- **RECORDS**:
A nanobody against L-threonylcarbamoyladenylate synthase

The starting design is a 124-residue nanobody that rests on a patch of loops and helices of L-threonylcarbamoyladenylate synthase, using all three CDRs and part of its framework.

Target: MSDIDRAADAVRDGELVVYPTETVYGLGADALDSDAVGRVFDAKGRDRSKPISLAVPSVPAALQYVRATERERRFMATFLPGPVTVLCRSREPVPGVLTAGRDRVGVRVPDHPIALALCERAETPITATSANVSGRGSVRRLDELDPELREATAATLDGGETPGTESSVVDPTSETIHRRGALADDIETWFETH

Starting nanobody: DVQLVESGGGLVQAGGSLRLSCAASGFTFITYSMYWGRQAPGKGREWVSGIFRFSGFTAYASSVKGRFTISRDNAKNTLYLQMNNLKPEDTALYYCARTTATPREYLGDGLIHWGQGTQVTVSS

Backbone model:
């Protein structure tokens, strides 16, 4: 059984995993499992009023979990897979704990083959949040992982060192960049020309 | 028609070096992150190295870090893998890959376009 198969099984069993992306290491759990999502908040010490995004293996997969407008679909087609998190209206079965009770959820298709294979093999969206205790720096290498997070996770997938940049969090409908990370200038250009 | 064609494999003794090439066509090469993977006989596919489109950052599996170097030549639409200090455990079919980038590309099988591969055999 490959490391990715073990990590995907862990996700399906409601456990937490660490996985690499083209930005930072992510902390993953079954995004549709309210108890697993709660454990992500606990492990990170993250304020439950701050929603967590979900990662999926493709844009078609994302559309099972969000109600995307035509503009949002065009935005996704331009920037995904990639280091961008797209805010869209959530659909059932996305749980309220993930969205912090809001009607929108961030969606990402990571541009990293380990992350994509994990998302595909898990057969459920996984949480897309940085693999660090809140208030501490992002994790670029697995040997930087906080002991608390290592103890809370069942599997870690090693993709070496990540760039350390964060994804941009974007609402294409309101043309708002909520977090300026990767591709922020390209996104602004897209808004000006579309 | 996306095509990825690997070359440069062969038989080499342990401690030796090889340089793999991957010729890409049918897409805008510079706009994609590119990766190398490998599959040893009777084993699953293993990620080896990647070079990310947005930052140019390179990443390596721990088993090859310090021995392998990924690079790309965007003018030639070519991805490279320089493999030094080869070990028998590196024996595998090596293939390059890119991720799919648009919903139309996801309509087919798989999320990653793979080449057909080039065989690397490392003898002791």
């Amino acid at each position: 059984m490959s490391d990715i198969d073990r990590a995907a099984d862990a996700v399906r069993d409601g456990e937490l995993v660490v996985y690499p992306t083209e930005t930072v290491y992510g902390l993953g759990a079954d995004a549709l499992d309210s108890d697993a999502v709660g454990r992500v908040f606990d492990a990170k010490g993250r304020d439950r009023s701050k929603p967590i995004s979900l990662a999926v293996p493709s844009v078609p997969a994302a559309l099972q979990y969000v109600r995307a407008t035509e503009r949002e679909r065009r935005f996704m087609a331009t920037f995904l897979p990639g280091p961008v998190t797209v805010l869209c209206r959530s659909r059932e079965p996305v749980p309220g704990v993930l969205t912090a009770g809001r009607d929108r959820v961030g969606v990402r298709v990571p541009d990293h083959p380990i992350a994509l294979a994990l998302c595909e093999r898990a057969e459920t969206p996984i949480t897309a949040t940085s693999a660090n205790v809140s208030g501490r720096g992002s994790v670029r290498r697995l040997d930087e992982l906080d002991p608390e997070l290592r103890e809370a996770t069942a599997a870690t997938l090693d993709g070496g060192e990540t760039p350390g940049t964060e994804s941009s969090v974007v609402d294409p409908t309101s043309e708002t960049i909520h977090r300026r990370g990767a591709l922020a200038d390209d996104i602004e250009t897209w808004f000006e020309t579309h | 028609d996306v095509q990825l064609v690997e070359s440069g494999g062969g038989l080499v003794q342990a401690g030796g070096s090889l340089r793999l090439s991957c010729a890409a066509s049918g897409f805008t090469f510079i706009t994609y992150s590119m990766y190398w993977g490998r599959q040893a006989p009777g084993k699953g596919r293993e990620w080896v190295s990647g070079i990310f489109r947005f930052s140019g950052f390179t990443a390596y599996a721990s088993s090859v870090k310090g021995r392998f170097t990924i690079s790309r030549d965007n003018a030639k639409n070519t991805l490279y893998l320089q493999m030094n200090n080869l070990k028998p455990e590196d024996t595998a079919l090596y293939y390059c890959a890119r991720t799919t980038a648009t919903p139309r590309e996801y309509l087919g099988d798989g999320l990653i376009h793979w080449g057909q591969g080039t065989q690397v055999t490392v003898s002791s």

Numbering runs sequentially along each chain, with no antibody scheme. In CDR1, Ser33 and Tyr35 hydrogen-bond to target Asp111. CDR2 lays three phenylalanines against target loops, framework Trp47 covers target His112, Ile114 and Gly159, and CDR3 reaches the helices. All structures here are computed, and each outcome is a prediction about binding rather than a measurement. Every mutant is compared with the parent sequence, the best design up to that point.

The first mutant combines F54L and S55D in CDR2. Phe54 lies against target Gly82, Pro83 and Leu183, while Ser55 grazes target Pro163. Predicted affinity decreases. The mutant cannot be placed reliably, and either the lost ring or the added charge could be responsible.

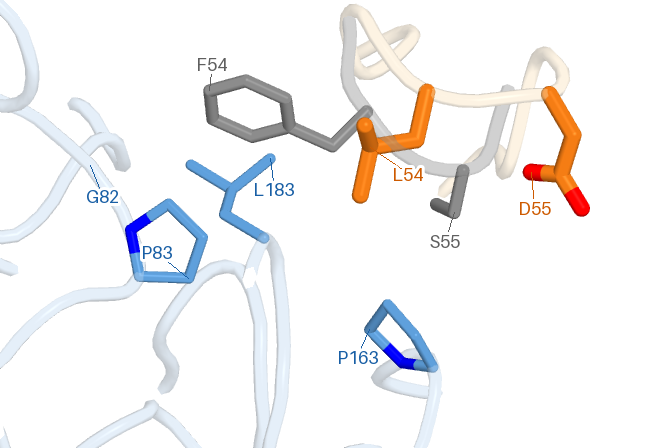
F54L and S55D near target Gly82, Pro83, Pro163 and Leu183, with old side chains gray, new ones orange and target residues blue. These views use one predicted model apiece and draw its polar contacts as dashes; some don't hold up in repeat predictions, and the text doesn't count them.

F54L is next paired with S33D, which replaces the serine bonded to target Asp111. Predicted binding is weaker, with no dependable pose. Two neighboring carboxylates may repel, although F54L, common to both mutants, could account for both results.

- **DIRECTIONS FOR THIS TASK**:
Go through the records and count the lines that include "nanobody", then give only that number.

- **SOLUTION TO THE PROBLEM**:
3